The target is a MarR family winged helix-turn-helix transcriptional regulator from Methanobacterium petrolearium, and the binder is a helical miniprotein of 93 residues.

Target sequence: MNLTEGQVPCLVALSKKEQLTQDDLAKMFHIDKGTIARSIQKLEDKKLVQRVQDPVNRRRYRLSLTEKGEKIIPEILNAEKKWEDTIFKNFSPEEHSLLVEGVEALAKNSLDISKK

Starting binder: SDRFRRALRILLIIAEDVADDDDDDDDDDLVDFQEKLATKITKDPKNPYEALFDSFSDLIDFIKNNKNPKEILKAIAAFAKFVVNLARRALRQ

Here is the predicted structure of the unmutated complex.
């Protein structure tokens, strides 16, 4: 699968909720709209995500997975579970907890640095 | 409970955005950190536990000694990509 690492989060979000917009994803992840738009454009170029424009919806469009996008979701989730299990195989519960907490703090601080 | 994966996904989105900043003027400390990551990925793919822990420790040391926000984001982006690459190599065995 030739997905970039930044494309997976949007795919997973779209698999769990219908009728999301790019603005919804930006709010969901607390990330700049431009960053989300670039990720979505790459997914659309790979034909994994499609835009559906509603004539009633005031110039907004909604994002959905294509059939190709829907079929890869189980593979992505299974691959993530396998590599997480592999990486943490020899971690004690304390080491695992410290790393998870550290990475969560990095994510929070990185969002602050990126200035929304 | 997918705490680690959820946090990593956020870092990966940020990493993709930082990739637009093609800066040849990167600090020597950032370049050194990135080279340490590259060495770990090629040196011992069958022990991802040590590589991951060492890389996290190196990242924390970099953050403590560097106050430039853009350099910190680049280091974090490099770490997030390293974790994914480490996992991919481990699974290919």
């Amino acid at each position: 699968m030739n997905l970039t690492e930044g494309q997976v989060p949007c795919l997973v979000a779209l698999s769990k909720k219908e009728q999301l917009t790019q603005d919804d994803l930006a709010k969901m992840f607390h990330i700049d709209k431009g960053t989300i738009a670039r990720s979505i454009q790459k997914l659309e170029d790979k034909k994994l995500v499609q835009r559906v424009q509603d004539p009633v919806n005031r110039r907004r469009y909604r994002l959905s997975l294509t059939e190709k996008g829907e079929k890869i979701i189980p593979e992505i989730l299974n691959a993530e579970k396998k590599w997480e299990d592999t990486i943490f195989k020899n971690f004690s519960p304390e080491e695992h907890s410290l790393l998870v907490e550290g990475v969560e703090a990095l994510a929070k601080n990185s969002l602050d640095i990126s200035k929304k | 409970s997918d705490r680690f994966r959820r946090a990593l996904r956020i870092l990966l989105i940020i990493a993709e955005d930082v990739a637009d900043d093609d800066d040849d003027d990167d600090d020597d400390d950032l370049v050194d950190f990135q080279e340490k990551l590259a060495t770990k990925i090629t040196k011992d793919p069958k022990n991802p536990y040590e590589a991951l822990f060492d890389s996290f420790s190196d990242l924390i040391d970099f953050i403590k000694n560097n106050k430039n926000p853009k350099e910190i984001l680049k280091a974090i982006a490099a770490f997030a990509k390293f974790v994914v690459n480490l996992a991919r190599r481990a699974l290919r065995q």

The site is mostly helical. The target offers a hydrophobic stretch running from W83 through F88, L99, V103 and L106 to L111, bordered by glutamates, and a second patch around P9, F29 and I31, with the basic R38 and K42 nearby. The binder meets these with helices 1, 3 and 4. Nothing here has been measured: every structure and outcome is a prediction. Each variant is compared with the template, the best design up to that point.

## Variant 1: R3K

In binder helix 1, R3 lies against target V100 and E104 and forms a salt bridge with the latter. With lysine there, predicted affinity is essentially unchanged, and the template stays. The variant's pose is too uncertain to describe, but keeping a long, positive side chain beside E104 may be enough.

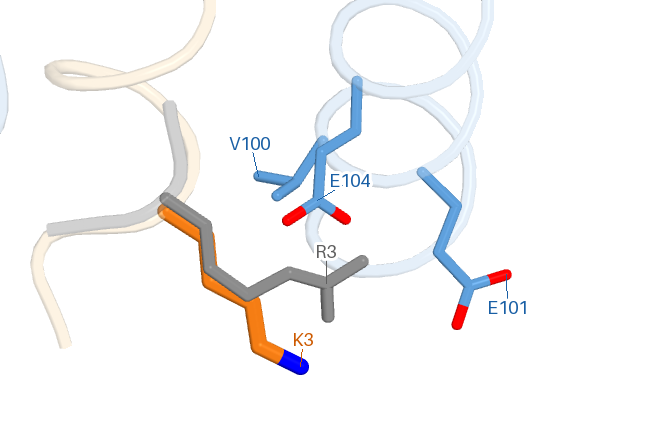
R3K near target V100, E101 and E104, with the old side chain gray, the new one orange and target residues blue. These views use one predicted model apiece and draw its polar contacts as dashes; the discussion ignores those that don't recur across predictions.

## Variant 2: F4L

Problem statement:
Reproduce only what lies between the start of the listing above and the end of the line containing "Here is the", keeping every line exact.

Exercise answer:
The target is a MarR family winged helix-turn-helix transcriptional regulator from Methanobacterium petrolearium, and the binder is a helical miniprotein of 93 residues.

Target sequence: MNLTEGQVPCLVALSKKEQLTQDDLAKMFHIDKGTIARSIQKLEDKKLVQRVQDPVNRRRYRLSLTEKGEKIIPEILNAEKKWEDTIFKNFSPEEHSLLVEGVEALAKNSLDISKK

Starting binder: SDRFRRALRILLIIAEDVADDDDDDDDDDLVDFQEKLATKITKDPKNPYEALFDSFSDLIDFIKNNKNPKEILKAIAAFAKFVVNLARRALRQ

Here is the predicted structure of the unmutated complex.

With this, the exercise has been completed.